Minggu, 26 Oktober 2014

Demokrat Terusik Ketika Jokowi Gabungkan Kementerian LH dan Kehutanan. Ada Apa?

Partai Demokrat ikut berkomentar mengenai adanya perubahan nomenklatur kabinet yang dibentuk Joko Widodo. Perubahan itu terkait penggabungan kementerian kehutanan dan kementerian lingkungan hidup.
"Penggabungan itu, bagi saya kurang tepat dan akan terjadi konflik kepentingan antara sektor Kehutanan dan Lingkungan Hidup," kata Ketua DPP Demokrat Herman Khaeron melalui pesan singkat, Minggu (26/10/2014).
Hingga kini, kata Herman, belum ada penjelasan alasan, naskah akademik, dan pertimbangan teknis dan non teknis. Persoalan kelembagaan, penganggaran, dan penggabungan sumberdaya manusia, menurutnya, bukan hal yang mudah dan sederhana.
"Namun itu hak prerogatif presiden, namun sekali lagi harus ada penjelasannya," imbuh Mantan Wakil Ketua Komisi IV DPR itu.
Herman pun menjelaskan sejumlah pertimbangan teknis mengenai penggabungan dua kementerian itu.
"Lingkungan Hidup bukan hanya soal hutan, tapi juga industri, kelautan, pertanian, perilaku masyarakat," katanya.
Dengan digabungkannya dengan Kementerian Kehutanan, ia khawatir fokus Kementerian Lingkungan Hidup diluar hutan akan berkurang.

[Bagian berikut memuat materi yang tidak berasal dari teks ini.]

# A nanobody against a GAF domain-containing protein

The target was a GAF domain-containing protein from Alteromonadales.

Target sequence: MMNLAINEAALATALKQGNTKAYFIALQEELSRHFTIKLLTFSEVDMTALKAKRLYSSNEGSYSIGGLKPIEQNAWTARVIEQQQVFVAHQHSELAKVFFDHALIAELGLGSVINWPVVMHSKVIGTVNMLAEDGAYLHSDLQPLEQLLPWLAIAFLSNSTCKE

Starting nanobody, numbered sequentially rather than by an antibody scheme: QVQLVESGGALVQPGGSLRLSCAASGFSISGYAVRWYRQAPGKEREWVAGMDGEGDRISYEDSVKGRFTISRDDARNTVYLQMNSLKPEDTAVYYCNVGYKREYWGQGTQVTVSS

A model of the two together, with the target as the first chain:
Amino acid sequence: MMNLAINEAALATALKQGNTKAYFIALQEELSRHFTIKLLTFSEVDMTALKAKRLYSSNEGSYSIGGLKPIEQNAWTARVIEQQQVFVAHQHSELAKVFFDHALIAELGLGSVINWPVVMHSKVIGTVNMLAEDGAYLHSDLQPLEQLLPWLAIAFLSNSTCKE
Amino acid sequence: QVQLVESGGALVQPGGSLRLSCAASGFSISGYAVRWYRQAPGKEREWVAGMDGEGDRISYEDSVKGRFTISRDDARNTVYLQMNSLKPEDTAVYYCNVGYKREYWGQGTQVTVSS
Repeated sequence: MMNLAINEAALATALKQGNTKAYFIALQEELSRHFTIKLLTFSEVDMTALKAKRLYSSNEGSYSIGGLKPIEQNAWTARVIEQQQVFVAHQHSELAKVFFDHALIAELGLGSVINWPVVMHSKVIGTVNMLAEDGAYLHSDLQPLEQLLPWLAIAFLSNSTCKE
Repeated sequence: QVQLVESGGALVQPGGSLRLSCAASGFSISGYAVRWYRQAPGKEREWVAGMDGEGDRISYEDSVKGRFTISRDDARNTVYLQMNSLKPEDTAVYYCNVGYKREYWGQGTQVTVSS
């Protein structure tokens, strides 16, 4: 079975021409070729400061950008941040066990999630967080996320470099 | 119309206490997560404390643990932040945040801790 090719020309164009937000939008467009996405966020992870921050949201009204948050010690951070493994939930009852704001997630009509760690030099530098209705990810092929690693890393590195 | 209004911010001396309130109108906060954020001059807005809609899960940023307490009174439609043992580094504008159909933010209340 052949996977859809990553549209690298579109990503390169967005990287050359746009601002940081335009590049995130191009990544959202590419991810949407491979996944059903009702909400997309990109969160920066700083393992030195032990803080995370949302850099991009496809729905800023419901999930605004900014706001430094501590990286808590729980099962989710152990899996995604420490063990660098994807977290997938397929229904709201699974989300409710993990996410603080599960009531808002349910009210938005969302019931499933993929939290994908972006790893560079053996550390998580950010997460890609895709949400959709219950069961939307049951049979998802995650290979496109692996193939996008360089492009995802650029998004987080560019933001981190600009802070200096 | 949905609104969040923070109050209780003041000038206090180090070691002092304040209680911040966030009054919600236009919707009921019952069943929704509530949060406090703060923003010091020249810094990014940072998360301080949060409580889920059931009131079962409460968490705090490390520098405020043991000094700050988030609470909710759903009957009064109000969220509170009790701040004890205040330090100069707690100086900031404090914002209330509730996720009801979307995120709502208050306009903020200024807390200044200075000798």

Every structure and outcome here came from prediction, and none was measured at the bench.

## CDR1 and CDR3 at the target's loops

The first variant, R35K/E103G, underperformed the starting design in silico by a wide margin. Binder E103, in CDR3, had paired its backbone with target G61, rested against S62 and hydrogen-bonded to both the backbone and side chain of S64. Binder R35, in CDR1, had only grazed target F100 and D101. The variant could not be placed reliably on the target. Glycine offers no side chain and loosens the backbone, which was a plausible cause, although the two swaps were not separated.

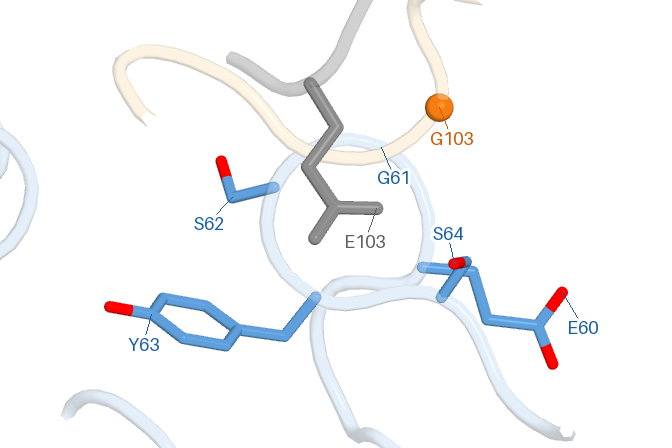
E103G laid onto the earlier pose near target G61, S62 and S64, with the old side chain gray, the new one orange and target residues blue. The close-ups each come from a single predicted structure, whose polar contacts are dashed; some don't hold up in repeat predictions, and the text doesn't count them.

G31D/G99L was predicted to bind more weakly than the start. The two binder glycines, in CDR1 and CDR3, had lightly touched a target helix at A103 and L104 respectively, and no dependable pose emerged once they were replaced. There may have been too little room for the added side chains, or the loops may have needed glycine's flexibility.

Padahal soal pencemaran industri di sungai-sungai saja masih belum dapat diatasi. Hampir semua sungai tercemar.
"Kawasan hutan sangatlah luas dengan berbagai permasalahan yang kompleks, seperti tapal batas, deporestasi, konflik kehutanan, alih fungsi, perlu perhatian yang luar biasa," tuturnya.

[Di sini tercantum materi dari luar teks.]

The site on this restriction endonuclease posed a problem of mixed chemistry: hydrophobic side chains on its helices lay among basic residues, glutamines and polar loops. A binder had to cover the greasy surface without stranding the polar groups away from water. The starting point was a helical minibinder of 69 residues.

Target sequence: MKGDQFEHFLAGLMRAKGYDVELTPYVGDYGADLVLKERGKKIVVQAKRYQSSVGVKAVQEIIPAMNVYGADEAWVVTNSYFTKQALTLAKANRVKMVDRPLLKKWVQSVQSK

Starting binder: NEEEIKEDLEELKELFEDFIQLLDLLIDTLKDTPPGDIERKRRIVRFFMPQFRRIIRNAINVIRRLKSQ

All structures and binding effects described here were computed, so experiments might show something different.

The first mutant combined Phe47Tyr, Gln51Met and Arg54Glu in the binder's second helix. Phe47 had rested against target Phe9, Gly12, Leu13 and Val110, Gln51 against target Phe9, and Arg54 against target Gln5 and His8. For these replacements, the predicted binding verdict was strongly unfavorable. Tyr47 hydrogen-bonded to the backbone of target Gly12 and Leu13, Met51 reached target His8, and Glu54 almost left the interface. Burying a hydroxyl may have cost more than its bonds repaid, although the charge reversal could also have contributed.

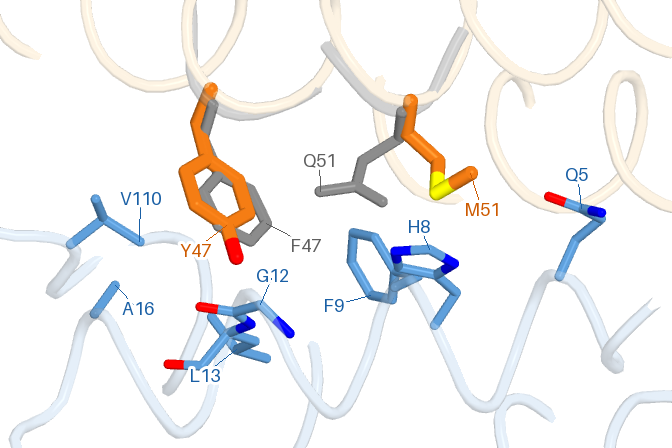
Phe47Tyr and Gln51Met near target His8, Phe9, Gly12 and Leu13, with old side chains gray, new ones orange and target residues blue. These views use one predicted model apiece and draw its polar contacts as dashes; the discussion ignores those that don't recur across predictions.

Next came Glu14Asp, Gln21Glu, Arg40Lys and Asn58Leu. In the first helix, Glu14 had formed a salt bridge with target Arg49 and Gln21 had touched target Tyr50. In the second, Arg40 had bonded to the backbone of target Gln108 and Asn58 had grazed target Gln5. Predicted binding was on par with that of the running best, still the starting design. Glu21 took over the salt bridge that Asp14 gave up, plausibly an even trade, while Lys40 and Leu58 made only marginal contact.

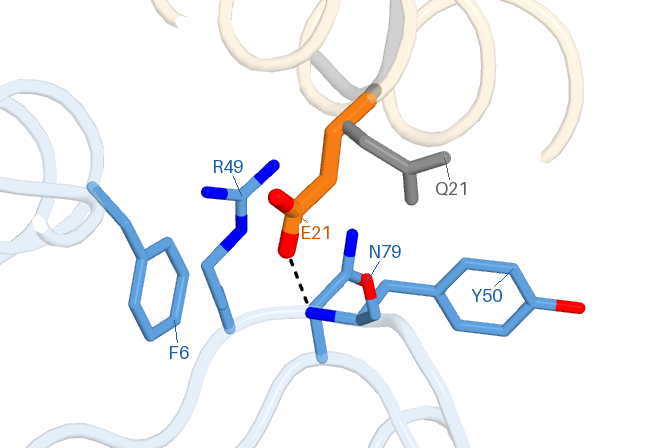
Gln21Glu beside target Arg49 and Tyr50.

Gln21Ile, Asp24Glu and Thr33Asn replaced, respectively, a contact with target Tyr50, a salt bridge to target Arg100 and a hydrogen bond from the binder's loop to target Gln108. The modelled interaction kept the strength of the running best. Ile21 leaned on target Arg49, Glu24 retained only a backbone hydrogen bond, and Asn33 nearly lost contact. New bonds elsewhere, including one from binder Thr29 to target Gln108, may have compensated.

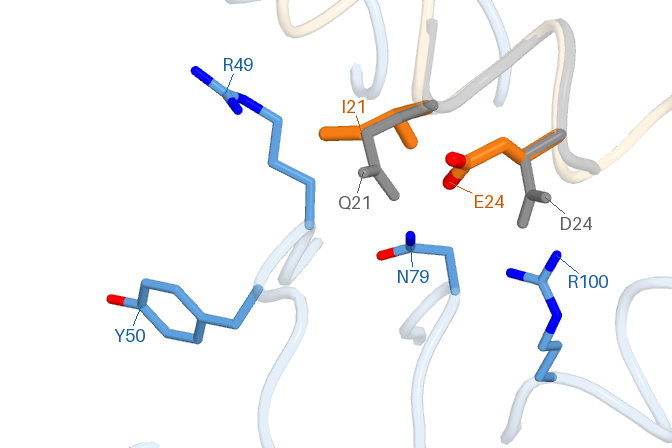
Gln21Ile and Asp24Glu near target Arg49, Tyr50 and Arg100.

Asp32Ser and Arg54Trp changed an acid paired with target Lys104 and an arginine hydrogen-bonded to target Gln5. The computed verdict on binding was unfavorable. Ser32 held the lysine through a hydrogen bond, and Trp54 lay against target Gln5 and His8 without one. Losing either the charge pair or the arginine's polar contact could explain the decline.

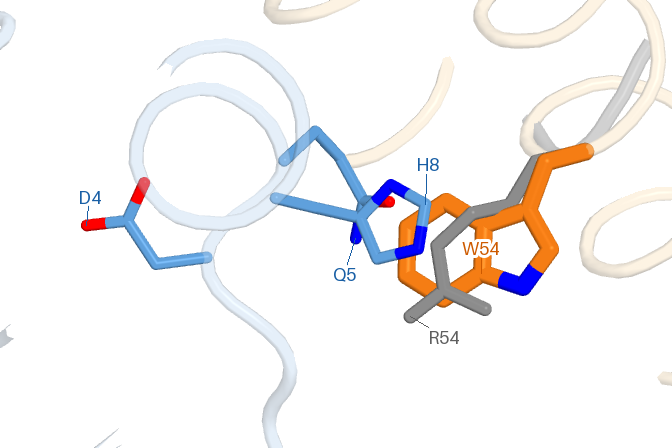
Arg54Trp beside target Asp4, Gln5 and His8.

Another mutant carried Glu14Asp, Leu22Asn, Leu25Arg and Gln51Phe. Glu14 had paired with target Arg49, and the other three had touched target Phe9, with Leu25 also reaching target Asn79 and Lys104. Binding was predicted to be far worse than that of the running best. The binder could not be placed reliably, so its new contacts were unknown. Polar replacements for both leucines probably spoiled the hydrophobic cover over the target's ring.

Kemudian Lingkungan Hidup dan Kehutanan, kata Herman, masih membutuhkan berbagai perbaikan. Diperlukan sumber daya manusia yang memadai, dan kemampuan yang cukup untuk mengurusnya.

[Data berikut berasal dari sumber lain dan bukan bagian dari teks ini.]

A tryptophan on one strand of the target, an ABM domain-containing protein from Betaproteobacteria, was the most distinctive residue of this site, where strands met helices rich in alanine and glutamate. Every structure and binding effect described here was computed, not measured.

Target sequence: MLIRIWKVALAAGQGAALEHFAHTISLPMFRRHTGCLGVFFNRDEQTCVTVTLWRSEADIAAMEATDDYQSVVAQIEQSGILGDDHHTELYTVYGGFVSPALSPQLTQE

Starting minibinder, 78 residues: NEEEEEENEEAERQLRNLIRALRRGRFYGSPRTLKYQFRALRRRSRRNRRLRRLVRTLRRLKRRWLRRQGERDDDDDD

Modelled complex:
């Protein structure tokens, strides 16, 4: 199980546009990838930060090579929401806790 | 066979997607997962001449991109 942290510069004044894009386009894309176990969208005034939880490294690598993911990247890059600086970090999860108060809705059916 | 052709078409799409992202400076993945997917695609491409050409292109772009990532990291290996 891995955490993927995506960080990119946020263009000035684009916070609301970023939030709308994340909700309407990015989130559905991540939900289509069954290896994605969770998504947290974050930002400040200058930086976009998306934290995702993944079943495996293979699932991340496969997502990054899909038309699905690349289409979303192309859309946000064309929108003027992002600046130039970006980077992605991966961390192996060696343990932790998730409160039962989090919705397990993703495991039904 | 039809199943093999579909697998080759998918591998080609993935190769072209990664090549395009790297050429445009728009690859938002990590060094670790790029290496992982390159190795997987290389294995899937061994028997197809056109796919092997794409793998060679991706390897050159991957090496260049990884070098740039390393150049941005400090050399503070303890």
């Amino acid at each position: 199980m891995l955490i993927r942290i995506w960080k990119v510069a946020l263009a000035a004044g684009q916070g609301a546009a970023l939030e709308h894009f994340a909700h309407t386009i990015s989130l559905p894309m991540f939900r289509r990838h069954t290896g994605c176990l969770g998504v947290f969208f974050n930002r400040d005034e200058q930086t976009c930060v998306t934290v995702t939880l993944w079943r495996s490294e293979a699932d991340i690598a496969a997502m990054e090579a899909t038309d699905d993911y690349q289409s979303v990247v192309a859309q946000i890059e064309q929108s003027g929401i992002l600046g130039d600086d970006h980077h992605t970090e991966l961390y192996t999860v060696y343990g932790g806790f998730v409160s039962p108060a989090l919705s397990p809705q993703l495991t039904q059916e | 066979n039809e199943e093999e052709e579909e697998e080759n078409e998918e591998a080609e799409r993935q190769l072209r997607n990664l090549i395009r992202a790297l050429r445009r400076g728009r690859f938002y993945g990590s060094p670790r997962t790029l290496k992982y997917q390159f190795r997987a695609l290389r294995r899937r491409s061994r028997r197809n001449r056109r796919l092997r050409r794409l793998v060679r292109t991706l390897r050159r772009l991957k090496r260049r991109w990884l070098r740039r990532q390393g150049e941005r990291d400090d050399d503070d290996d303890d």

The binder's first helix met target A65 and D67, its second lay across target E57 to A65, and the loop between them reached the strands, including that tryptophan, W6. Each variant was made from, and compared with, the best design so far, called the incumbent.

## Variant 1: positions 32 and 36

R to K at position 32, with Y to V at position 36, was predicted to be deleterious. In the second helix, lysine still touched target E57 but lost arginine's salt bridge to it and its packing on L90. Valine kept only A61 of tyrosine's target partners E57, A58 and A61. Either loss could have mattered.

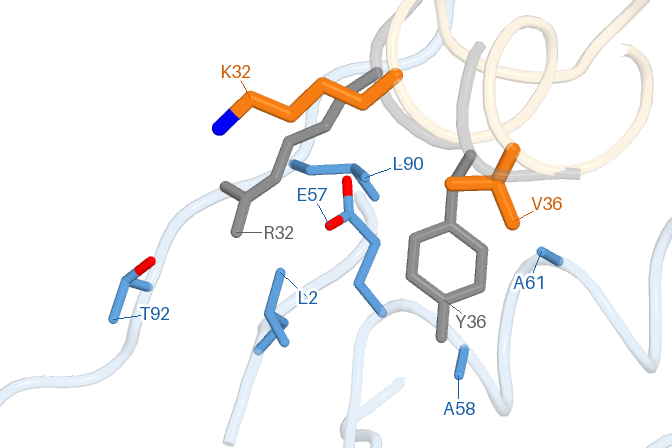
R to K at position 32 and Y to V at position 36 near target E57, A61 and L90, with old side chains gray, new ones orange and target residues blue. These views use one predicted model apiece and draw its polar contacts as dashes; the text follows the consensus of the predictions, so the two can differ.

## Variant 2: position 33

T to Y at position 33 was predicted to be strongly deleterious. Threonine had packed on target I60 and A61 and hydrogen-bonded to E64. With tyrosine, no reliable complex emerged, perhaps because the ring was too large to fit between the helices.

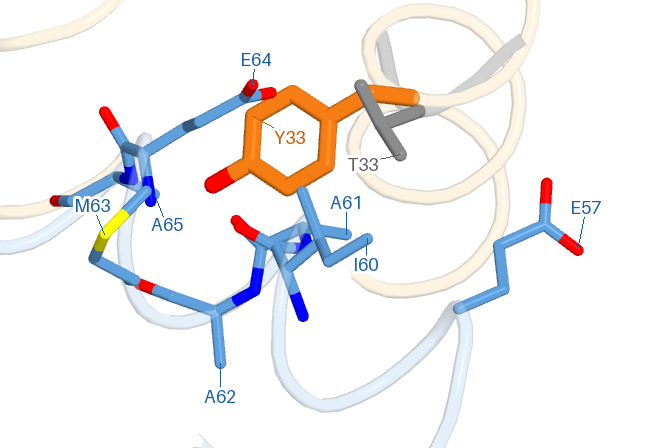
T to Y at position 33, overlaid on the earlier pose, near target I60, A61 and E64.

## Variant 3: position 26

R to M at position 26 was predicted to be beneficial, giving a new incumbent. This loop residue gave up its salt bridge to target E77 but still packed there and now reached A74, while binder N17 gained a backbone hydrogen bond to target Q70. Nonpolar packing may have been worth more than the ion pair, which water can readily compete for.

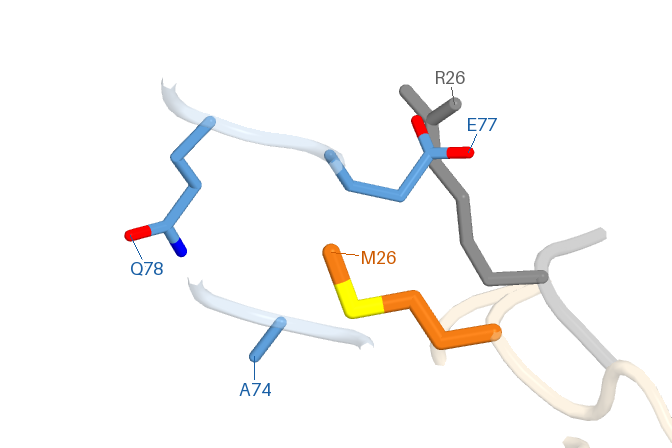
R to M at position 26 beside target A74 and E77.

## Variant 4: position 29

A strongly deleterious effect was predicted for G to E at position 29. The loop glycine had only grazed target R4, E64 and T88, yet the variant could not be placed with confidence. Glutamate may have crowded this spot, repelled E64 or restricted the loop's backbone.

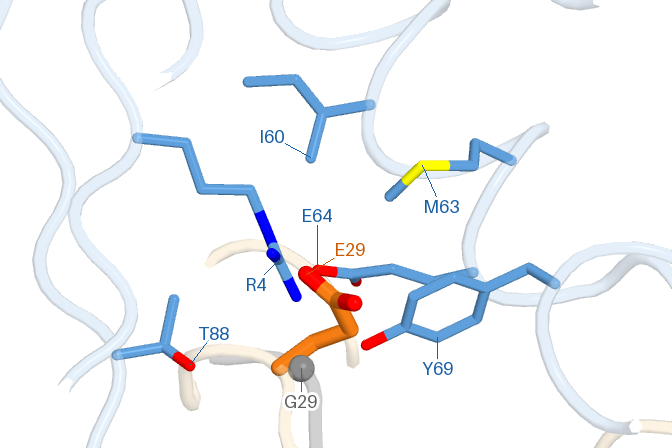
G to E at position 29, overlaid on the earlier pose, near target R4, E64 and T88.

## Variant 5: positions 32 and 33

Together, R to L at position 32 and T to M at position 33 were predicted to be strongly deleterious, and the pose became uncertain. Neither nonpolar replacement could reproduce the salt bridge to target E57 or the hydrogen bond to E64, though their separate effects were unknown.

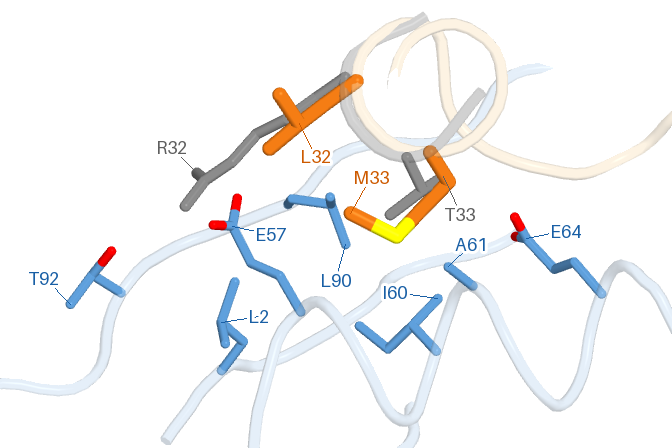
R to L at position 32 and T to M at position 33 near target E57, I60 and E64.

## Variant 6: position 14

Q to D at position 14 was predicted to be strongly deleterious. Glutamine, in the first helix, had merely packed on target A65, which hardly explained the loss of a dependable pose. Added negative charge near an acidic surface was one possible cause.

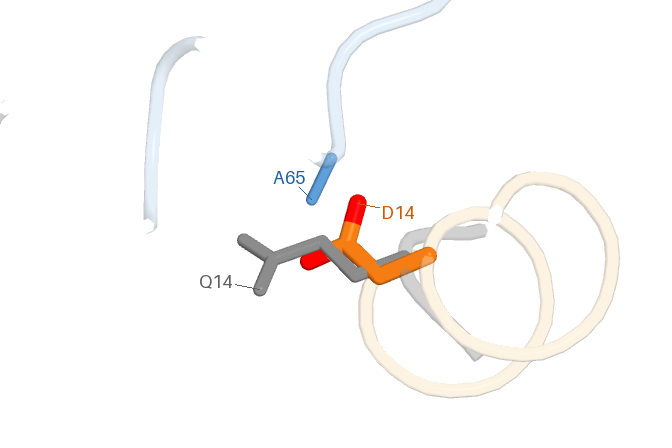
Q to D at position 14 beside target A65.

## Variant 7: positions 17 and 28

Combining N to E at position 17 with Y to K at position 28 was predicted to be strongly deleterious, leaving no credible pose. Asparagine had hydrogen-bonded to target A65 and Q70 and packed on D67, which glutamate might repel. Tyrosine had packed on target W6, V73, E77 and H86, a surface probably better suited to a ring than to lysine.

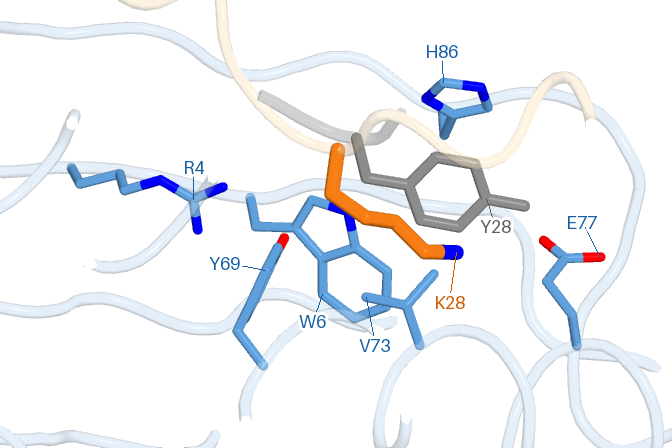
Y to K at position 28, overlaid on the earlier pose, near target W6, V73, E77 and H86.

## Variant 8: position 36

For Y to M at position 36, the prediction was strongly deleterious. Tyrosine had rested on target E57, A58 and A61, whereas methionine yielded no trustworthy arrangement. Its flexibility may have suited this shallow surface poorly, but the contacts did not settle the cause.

"Dengan digabungkan LH dan Kehutanan maka fokus penyelesaian persoalan akan makin kurang efektif, padahal Presiden Jokowi selalu mengatakan bahwa pemerintahannya adalah pemerintahan kerja, kerja dan kerja. Saya berharap pertimbangan tersebut menjadi pertimbangan hak prerogatif presiden dalam menentukan nomenklatur kementerian," ujarnya.

1 komentar:

  1. Penasehat lingkungan hidup Presiden bego banget. Jangan harap bakal banyak perbaikan. Norway sudah mengancam nggak mau bagi2 dana konservasi karena pesimis kerusakan lingkungan bisa dihentikan.